Not really a poem this week, although I heard this during a yoga class and it reads like a poem. In the middle of winter, which we are in, and it is gloomy and feels long, endless, the sentiments of this “blessing” and these words struck home. Small things remind us that this season will change, Spring will come and actually things are changing all around us. Almost imperceptibly but still changing. Pause and trust the process. I need this at the moment.

“Within the grip of winter, it is almost impossible to imagine the spring. The gray perished landscape is shorn of colour. Only bleakness meets the eye; everything seems severe and edged. Winter is the oldest season; it has some quality of the absolute. Yet beneath the surface of winter, the miracle of spring is already in preparation; the cold is relenting; seeds are wakening up. Colours are beginning to imagine how they will return. Then, imperceptibly, somewhere one bud opens and the symphony of renewal is no longer reversible. From the black heart of winter a miraculous, breathing plenitude of colour emerges.”

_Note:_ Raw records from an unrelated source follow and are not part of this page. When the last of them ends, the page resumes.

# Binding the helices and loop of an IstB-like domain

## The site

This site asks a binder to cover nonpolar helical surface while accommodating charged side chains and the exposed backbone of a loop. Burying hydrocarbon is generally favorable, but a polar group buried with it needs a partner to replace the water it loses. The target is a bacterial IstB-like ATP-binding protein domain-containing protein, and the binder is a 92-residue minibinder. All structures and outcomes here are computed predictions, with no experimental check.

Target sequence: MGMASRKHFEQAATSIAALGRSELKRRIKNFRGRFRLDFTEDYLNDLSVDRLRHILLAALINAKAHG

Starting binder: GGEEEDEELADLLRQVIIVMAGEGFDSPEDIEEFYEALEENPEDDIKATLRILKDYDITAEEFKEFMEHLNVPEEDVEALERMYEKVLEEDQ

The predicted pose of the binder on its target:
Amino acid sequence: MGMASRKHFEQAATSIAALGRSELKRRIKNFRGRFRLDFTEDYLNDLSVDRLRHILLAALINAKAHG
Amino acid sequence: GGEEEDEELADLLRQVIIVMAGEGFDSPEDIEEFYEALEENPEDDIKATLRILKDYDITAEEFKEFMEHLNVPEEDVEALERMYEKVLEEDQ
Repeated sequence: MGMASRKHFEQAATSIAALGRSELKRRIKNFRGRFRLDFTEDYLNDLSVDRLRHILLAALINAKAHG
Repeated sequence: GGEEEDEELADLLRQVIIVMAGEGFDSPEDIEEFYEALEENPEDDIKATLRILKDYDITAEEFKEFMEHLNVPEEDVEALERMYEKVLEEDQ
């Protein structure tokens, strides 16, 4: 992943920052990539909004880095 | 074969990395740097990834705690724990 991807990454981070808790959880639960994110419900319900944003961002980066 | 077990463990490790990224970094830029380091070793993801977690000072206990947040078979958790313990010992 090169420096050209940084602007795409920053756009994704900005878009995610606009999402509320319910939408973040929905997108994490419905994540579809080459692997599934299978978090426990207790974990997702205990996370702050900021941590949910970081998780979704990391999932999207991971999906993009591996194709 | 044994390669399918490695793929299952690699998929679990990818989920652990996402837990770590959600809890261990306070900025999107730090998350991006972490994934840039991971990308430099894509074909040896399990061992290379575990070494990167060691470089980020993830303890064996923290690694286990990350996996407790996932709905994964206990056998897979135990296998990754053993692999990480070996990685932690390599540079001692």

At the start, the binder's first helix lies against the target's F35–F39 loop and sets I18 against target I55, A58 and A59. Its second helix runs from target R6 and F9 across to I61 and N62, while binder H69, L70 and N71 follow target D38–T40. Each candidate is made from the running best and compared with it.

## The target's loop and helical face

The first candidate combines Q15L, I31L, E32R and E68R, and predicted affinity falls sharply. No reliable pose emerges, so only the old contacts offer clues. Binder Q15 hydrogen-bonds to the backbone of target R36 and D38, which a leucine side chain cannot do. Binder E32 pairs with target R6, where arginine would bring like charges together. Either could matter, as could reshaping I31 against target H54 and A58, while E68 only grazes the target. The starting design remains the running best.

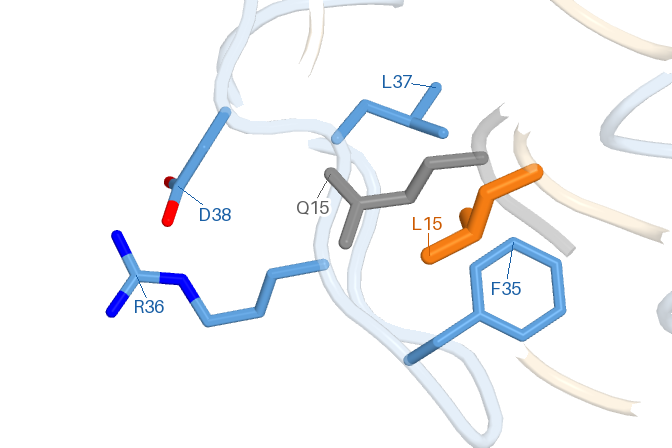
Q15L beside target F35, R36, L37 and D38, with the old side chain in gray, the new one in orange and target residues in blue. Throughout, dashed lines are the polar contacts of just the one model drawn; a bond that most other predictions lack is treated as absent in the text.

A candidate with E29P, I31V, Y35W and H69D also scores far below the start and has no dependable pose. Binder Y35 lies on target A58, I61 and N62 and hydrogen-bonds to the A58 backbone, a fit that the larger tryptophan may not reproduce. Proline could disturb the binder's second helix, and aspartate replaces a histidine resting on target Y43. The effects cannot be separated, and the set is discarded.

“The beauty of nature insists on taking its time. Everything is prepared. Nothing is rushed. The rhythm of emergence is a gradual slow beat always inching its way forward; change remains faithful to itself until the new unfolds in the full confidence of true arrival. Because nothing is abrupt, the beginning of spring nearly always catches us unawares. It is there before we see it; and then we can look nowhere without seeing it.”

“Change arrives in nature when time has ripened. There are not jagged transitions or crude discontinuations. This accounts for the sureness with which one season succeeds another. It is as though they were moving forward in a rhythm set from within a continuum. “

From To Bless the Space Between Us, pp. 47-48.